Omschrijving (toelichting)
De ramingen in deze programmabegroting zijn gebaseerd op de uitkomsten van de meicirculaire 2023 (vast te stellen door de raad op 28 september 2023). De ramingen van de algemene uitkering zijn in lopende prijzen.
Nieuwe financieringssystematiek
Tot en met 2023 groeide de omvang van het gemeentefonds mee met de uitgaven van het Rijk. Dit is de trap-op-trap-af methode. Vanaf de meicirculaire 2024 past het Rijk een nieuwe financieringssystematiek toe. Dit betekent dat het Rijk het accres koppelt aan de ontwikkeling van het bruto binnenlands product. Het Rijk baseert het volume accres op een 8-jaars historisch gemiddelde van de ontwikkeling van het bruto binnenlands product. Het Rijk zou deze nieuwe financieringssystematiek eigenlijk pas in 2027 invoeren. De koppeling van het accres aan de ontwikkeling van het bruto binnenlands product (bbp) zorgt voor een stabiele en beter beheersbare financiering voor gemeenten.
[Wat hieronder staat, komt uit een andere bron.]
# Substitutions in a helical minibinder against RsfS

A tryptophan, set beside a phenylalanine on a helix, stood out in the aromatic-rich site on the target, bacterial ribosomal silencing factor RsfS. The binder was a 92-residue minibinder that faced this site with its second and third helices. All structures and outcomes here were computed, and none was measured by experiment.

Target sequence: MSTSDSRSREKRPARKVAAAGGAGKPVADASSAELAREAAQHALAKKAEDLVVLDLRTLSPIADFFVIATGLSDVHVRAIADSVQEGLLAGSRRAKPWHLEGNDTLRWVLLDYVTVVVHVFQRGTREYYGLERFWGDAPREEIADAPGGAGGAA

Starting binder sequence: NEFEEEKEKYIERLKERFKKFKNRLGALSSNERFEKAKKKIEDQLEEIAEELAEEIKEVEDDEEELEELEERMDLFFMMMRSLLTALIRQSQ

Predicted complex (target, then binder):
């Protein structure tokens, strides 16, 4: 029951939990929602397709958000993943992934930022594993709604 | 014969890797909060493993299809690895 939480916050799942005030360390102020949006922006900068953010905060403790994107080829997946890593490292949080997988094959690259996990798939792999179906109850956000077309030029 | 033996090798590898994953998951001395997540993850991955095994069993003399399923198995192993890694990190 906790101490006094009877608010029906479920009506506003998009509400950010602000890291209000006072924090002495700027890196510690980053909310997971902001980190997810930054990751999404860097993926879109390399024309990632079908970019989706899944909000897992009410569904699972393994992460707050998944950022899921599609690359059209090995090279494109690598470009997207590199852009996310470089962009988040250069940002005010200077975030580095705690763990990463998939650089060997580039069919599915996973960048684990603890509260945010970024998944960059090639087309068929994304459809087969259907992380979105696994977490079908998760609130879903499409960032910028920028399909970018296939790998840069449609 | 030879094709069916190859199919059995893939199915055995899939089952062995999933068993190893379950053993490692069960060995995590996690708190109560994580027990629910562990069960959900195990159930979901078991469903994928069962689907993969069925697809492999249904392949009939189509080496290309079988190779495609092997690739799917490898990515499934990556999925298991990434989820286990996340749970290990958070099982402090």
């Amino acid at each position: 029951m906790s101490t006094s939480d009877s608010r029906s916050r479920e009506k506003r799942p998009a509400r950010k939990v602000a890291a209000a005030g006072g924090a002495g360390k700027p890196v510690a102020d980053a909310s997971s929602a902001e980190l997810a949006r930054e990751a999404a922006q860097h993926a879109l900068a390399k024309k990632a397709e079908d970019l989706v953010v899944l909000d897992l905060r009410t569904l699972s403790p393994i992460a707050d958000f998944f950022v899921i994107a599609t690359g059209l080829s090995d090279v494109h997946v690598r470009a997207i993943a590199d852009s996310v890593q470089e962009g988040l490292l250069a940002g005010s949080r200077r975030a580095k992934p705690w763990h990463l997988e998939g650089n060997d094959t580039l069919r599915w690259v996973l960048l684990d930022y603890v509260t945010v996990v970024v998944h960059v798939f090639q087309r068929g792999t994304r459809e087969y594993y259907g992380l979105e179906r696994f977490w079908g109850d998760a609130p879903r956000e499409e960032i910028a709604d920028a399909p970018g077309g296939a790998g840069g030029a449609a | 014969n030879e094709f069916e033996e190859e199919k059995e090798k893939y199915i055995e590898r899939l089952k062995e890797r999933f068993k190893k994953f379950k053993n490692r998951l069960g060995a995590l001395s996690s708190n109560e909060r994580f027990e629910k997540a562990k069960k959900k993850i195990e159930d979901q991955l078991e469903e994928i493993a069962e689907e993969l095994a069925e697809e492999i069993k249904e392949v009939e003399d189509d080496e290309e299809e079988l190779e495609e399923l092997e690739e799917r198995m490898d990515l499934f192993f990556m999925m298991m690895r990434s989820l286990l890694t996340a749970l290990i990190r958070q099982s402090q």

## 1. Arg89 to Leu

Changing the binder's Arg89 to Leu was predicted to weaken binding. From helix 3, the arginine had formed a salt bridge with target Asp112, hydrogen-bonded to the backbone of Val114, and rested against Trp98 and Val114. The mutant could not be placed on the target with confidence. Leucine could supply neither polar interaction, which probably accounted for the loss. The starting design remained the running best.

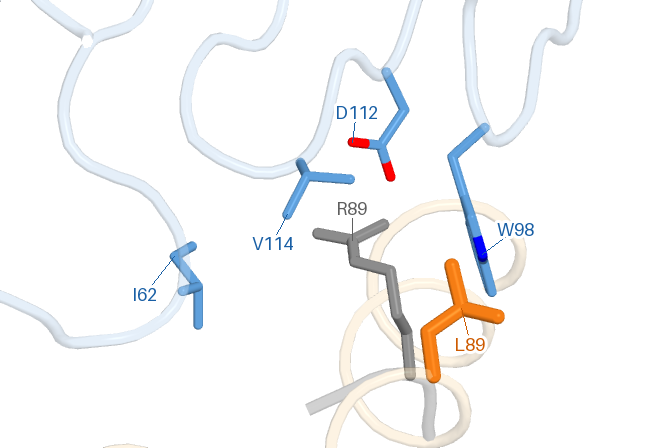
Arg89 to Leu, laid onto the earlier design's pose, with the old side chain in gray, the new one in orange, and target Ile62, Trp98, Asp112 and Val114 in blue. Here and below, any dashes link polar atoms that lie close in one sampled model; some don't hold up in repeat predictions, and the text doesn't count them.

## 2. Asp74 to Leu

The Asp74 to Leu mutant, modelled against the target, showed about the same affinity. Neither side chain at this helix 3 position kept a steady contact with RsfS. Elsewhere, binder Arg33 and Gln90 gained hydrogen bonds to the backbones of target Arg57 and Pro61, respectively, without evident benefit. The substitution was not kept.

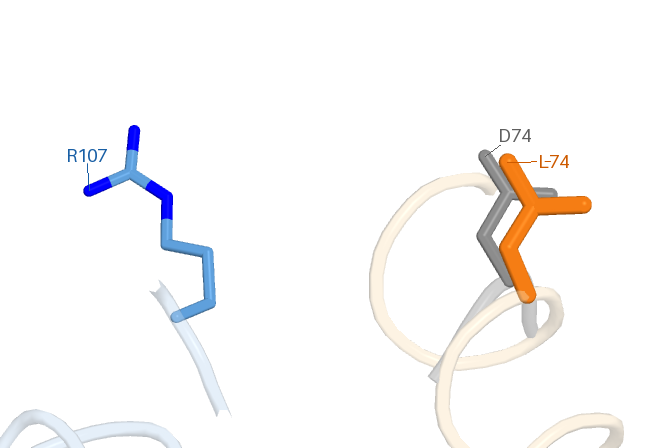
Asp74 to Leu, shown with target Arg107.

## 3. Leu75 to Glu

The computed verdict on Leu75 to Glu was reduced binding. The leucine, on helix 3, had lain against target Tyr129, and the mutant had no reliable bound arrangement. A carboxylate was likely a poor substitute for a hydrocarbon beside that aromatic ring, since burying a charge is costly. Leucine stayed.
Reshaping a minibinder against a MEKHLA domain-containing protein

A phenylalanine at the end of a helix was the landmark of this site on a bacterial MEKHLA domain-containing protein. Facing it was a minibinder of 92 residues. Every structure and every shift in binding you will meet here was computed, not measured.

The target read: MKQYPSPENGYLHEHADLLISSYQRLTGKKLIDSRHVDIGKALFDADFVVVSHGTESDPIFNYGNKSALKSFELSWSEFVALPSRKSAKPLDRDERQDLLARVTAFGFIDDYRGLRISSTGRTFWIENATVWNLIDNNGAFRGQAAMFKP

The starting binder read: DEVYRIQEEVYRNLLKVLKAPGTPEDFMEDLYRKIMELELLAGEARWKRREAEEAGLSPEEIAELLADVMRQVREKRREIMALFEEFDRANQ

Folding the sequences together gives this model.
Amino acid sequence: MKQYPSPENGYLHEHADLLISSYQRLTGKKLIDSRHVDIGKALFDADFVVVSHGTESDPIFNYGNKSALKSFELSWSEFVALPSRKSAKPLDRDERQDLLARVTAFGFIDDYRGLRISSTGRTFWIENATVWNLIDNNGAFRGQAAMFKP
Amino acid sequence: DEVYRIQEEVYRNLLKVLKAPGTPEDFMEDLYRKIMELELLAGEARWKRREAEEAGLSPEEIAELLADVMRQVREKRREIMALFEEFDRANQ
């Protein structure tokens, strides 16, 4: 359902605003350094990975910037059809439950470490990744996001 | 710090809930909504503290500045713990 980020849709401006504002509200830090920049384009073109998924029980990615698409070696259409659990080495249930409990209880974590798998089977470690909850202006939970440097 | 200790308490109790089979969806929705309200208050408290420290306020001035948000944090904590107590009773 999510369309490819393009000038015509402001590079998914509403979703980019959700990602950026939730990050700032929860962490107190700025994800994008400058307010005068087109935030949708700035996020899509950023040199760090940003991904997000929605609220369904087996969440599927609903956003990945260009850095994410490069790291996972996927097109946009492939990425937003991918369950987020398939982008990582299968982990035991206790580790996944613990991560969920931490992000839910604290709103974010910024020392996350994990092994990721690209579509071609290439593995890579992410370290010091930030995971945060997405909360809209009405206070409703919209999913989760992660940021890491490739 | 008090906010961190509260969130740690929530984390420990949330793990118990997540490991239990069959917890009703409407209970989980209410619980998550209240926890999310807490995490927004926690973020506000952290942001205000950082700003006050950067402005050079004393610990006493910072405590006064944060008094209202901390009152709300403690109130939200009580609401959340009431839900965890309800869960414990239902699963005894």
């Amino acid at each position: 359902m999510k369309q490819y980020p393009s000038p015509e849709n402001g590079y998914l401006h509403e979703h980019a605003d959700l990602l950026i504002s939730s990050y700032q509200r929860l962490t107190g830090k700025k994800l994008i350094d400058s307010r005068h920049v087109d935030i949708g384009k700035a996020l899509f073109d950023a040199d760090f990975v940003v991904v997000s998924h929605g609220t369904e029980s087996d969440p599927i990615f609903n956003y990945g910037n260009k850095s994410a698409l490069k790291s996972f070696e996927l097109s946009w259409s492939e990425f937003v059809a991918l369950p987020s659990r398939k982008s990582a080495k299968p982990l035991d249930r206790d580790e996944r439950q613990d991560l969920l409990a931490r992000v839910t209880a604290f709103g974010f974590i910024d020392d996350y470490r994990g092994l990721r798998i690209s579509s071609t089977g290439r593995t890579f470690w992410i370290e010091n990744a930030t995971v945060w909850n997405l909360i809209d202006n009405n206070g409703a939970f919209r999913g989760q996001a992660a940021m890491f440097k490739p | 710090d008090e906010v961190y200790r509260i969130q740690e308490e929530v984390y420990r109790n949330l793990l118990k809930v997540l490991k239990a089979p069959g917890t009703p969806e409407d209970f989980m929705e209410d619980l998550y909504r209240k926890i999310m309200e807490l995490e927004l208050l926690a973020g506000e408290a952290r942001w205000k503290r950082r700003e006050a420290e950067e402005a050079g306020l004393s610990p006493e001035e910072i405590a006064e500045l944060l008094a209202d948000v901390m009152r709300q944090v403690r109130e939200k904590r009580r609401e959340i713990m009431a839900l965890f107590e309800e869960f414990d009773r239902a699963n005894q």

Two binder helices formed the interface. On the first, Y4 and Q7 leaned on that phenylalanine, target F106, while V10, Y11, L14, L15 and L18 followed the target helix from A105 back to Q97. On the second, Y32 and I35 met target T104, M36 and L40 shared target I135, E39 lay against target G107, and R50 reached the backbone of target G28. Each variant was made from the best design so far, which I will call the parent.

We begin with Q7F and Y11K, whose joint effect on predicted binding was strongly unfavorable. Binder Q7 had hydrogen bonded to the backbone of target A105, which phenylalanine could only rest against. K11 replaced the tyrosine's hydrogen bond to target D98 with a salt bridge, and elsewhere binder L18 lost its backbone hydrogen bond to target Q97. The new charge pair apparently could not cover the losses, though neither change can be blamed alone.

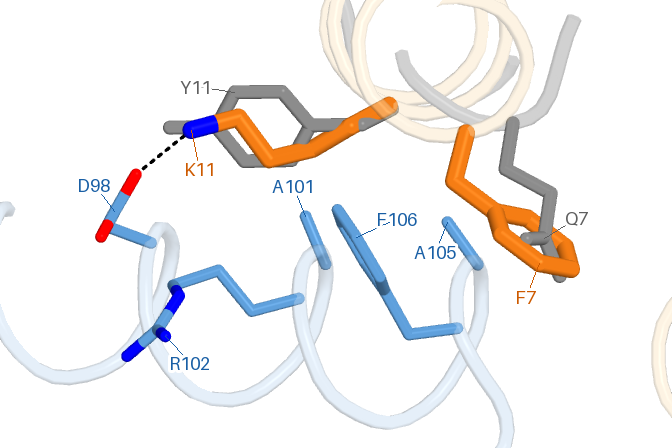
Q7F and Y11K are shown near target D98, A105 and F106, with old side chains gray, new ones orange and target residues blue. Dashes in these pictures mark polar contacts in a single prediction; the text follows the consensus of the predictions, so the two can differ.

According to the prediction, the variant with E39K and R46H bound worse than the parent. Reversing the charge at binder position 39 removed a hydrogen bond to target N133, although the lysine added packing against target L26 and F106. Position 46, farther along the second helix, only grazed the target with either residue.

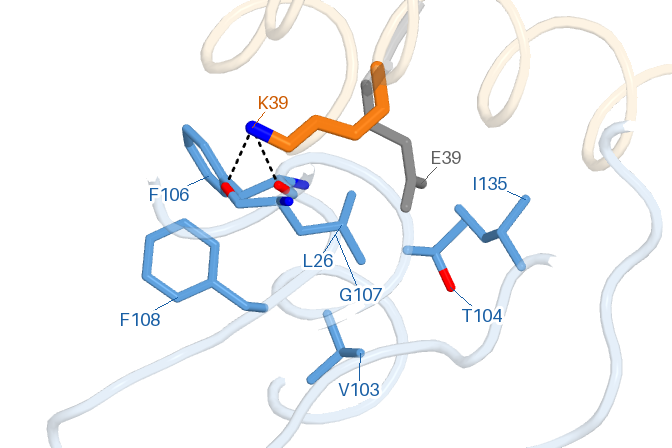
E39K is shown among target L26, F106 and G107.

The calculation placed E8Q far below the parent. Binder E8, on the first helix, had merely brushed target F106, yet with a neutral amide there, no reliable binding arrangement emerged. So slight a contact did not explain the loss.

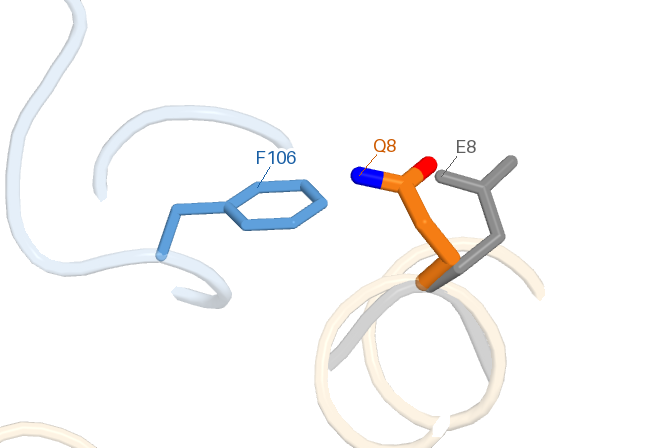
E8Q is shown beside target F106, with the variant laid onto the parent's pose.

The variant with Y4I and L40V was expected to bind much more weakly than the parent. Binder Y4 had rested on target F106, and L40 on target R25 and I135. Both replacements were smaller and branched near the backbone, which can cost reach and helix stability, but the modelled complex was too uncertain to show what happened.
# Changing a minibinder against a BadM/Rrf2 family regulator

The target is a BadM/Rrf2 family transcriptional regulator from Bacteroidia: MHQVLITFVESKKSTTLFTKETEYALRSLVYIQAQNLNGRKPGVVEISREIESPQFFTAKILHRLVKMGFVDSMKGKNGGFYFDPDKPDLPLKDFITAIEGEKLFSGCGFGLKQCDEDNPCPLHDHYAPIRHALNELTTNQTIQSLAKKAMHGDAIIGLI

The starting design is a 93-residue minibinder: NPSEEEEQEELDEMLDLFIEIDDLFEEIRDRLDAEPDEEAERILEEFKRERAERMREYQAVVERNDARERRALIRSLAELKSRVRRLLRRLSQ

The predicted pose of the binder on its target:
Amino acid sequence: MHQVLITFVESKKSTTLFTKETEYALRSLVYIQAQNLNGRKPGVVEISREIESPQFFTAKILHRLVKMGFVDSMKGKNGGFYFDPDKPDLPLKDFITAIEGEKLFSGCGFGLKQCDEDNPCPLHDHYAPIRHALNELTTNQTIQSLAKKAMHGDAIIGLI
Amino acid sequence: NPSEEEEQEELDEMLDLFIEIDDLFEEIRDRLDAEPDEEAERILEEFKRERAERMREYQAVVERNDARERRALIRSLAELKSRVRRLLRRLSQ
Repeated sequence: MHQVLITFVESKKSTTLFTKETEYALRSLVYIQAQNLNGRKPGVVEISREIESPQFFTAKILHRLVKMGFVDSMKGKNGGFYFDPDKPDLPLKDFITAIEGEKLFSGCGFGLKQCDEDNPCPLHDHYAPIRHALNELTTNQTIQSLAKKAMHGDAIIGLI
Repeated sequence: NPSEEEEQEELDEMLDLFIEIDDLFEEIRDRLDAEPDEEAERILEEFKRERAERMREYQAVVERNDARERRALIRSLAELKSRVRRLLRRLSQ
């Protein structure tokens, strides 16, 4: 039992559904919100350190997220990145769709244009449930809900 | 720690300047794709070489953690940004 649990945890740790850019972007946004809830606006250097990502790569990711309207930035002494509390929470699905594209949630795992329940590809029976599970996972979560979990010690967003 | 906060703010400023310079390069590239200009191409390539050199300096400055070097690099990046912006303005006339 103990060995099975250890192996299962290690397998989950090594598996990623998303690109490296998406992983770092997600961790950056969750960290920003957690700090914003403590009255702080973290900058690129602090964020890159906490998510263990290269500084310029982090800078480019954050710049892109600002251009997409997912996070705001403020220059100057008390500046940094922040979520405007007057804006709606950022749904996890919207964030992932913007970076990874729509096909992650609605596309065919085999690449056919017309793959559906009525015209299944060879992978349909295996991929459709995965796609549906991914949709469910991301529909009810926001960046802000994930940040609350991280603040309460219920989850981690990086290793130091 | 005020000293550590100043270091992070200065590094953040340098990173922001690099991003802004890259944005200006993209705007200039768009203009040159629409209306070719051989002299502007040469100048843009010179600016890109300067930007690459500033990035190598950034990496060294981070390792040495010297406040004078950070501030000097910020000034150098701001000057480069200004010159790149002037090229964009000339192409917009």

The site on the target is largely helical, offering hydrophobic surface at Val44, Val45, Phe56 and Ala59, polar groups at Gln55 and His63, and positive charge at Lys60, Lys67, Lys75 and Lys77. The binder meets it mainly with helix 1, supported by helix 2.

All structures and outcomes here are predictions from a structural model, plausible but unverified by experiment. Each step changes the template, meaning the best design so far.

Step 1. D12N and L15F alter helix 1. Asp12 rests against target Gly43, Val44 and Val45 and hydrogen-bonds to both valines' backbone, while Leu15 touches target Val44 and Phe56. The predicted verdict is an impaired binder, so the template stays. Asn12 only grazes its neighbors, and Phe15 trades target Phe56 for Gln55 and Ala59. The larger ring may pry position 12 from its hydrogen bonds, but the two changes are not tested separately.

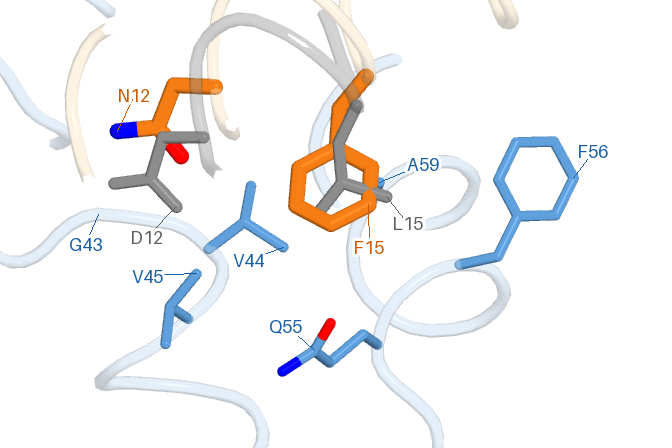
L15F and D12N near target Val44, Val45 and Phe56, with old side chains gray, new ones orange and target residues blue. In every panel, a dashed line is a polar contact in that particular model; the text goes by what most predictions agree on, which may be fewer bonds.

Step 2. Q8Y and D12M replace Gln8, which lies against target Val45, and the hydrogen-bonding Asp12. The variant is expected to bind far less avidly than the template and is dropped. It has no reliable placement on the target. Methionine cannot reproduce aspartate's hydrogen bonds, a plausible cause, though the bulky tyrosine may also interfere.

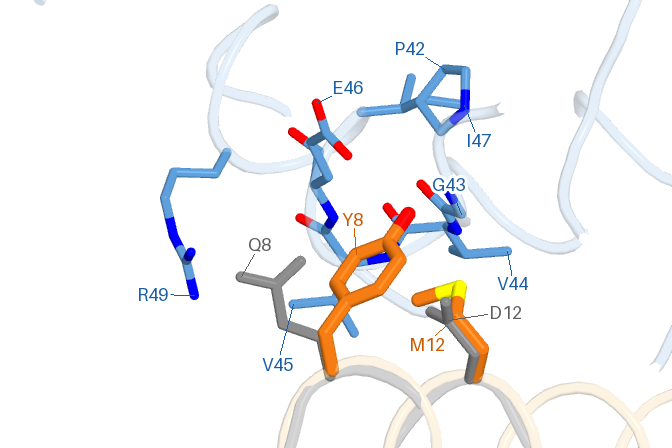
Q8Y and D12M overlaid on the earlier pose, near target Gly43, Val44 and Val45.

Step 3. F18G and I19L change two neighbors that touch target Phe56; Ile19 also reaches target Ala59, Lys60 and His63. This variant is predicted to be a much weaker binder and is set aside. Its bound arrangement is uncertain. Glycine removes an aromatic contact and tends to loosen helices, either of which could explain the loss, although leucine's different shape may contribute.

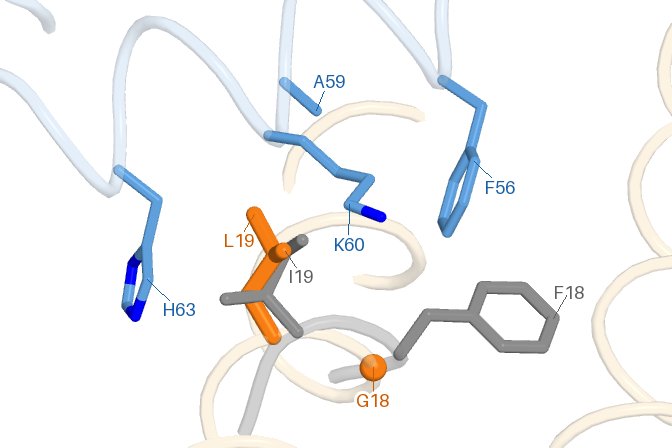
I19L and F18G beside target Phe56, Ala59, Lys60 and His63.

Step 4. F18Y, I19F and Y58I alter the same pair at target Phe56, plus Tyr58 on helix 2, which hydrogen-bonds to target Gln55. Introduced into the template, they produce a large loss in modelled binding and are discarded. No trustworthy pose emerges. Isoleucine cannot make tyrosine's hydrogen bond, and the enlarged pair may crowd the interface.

Het volume accres en LPO accres daalden door de gewijzigde bbp-indexatie. Hier ontvangen we een incidentele compensatie voor. In 2024 en 2026 tot en met 2029 compenseert het Rijk de negatieve effecten volledig. In 2025 compenseert het Rijk het negatieve effect voor ongeveer de helft.
Jeugdzorg
Het Rijk en de VNG hebben 18 april dit jaar een financieel principeakkoord bereikt voor de Hervormingsagenda Jeugd. In de meicirculaire 2023 wordt voor jeugdzorg, onder voorbehoud van omzetting naar een definitief akkoord op de Hervormingsagenda, voor 2024 € 1.454 miljoen en voor 2025 € 954 miljoen beschikbaar gesteld.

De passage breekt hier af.